▸ Extracted entries

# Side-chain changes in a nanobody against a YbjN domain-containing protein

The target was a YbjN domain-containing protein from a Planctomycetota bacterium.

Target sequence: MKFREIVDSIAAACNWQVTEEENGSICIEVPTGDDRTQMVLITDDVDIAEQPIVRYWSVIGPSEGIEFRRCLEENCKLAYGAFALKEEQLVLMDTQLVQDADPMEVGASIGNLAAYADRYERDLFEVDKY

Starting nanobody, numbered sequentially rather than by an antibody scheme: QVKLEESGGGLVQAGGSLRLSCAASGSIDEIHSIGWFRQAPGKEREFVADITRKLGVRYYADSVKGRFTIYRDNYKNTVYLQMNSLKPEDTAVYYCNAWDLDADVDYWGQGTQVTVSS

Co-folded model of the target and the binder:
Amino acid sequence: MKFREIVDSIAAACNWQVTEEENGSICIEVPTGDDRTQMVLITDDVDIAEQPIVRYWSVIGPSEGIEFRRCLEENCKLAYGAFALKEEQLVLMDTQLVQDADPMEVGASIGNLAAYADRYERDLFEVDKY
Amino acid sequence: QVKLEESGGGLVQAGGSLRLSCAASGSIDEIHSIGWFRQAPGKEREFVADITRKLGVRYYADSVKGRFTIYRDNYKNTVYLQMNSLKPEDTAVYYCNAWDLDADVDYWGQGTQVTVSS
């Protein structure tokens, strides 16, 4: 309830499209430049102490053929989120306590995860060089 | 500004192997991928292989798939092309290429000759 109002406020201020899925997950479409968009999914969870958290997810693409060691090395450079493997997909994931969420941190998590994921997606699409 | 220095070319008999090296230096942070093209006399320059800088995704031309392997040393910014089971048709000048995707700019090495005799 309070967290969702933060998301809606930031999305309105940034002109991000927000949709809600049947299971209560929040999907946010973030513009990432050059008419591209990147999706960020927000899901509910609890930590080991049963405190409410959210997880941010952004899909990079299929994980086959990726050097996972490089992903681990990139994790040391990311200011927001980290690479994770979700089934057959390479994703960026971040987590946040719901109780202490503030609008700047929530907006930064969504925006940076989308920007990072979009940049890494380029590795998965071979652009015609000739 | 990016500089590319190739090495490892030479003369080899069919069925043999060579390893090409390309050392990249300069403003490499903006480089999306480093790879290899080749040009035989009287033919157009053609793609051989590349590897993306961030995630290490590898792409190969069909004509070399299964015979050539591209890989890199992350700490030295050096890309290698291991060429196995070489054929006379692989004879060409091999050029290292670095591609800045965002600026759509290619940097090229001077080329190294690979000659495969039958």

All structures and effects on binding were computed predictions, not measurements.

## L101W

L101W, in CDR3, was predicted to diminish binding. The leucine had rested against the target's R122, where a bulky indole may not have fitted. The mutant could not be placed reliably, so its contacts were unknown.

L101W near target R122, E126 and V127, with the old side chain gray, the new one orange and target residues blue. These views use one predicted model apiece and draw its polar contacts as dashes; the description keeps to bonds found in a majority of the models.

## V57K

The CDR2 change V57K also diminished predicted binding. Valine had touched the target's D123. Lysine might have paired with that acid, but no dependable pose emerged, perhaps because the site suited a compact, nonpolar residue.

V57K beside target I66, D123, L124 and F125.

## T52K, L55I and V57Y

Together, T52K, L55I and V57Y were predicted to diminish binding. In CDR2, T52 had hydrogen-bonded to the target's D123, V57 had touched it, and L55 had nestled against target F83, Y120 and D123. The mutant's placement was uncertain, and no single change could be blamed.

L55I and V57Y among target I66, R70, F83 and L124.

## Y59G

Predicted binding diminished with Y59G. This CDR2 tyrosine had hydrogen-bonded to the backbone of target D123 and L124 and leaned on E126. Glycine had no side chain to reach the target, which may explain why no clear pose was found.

▸ Aim of the exercise
Each of the entries above needs to be given again exactly.

▸ Completed exercise
# Side-chain changes in a nanobody against a YbjN domain-containing protein

The target was a YbjN domain-containing protein from a Planctomycetota bacterium.

Target sequence: MKFREIVDSIAAACNWQVTEEENGSICIEVPTGDDRTQMVLITDDVDIAEQPIVRYWSVIGPSEGIEFRRCLEENCKLAYGAFALKEEQLVLMDTQLVQDADPMEVGASIGNLAAYADRYERDLFEVDKY

Starting nanobody, numbered sequentially rather than by an antibody scheme: QVKLEESGGGLVQAGGSLRLSCAASGSIDEIHSIGWFRQAPGKEREFVADITRKLGVRYYADSVKGRFTIYRDNYKNTVYLQMNSLKPEDTAVYYCNAWDLDADVDYWGQGTQVTVSS

Co-folded model of the target and the binder:
Amino acid sequence: MKFREIVDSIAAACNWQVTEEENGSICIEVPTGDDRTQMVLITDDVDIAEQPIVRYWSVIGPSEGIEFRRCLEENCKLAYGAFALKEEQLVLMDTQLVQDADPMEVGASIGNLAAYADRYERDLFEVDKY
Amino acid sequence: QVKLEESGGGLVQAGGSLRLSCAASGSIDEIHSIGWFRQAPGKEREFVADITRKLGVRYYADSVKGRFTIYRDNYKNTVYLQMNSLKPEDTAVYYCNAWDLDADVDYWGQGTQVTVSS
């Protein structure tokens, strides 16, 4: 309830499209430049102490053929989120306590995860060089 | 500004192997991928292989798939092309290429000759 109002406020201020899925997950479409968009999914969870958290997810693409060691090395450079493997997909994931969420941190998590994921997606699409 | 220095070319008999090296230096942070093209006399320059800088995704031309392997040393910014089971048709000048995707700019090495005799 309070967290969702933060998301809606930031999305309105940034002109991000927000949709809600049947299971209560929040999907946010973030513009990432050059008419591209990147999706960020927000899901509910609890930590080991049963405190409410959210997880941010952004899909990079299929994980086959990726050097996972490089992903681990990139994790040391990311200011927001980290690479994770979700089934057959390479994703960026971040987590946040719901109780202490503030609008700047929530907006930064969504925006940076989308920007990072979009940049890494380029590795998965071979652009015609000739 | 990016500089590319190739090495490892030479003369080899069919069925043999060579390893090409390309050392990249300069403003490499903006480089999306480093790879290899080749040009035989009287033919157009053609793609051989590349590897993306961030995630290490590898792409190969069909004509070399299964015979050539591209890989890199992350700490030295050096890309290698291991060429196995070489054929006379692989004879060409091999050029290292670095591609800045965002600026759509290619940097090229001077080329190294690979000659495969039958």

All structures and effects on binding were computed predictions, not measurements.

## L101W

L101W, in CDR3, was predicted to diminish binding. The leucine had rested against the target's R122, where a bulky indole may not have fitted. The mutant could not be placed reliably, so its contacts were unknown.

L101W near target R122, E126 and V127, with the old side chain gray, the new one orange and target residues blue. These views use one predicted model apiece and draw its polar contacts as dashes; the description keeps to bonds found in a majority of the models.

## V57K

The CDR2 change V57K also diminished predicted binding. Valine had touched the target's D123. Lysine might have paired with that acid, but no dependable pose emerged, perhaps because the site suited a compact, nonpolar residue.

V57K beside target I66, D123, L124 and F125.

## T52K, L55I and V57Y

Together, T52K, L55I and V57Y were predicted to diminish binding. In CDR2, T52 had hydrogen-bonded to the target's D123, V57 had touched it, and L55 had nestled against target F83, Y120 and D123. The mutant's placement was uncertain, and no single change could be blamed.

L55I and V57Y among target I66, R70, F83 and L124.

## Y59G

Predicted binding diminished with Y59G. This CDR2 tyrosine had hydrogen-bonded to the backbone of target D123 and L124 and leaned on E126. Glycine had no side chain to reach the target, which may explain why no clear pose was found.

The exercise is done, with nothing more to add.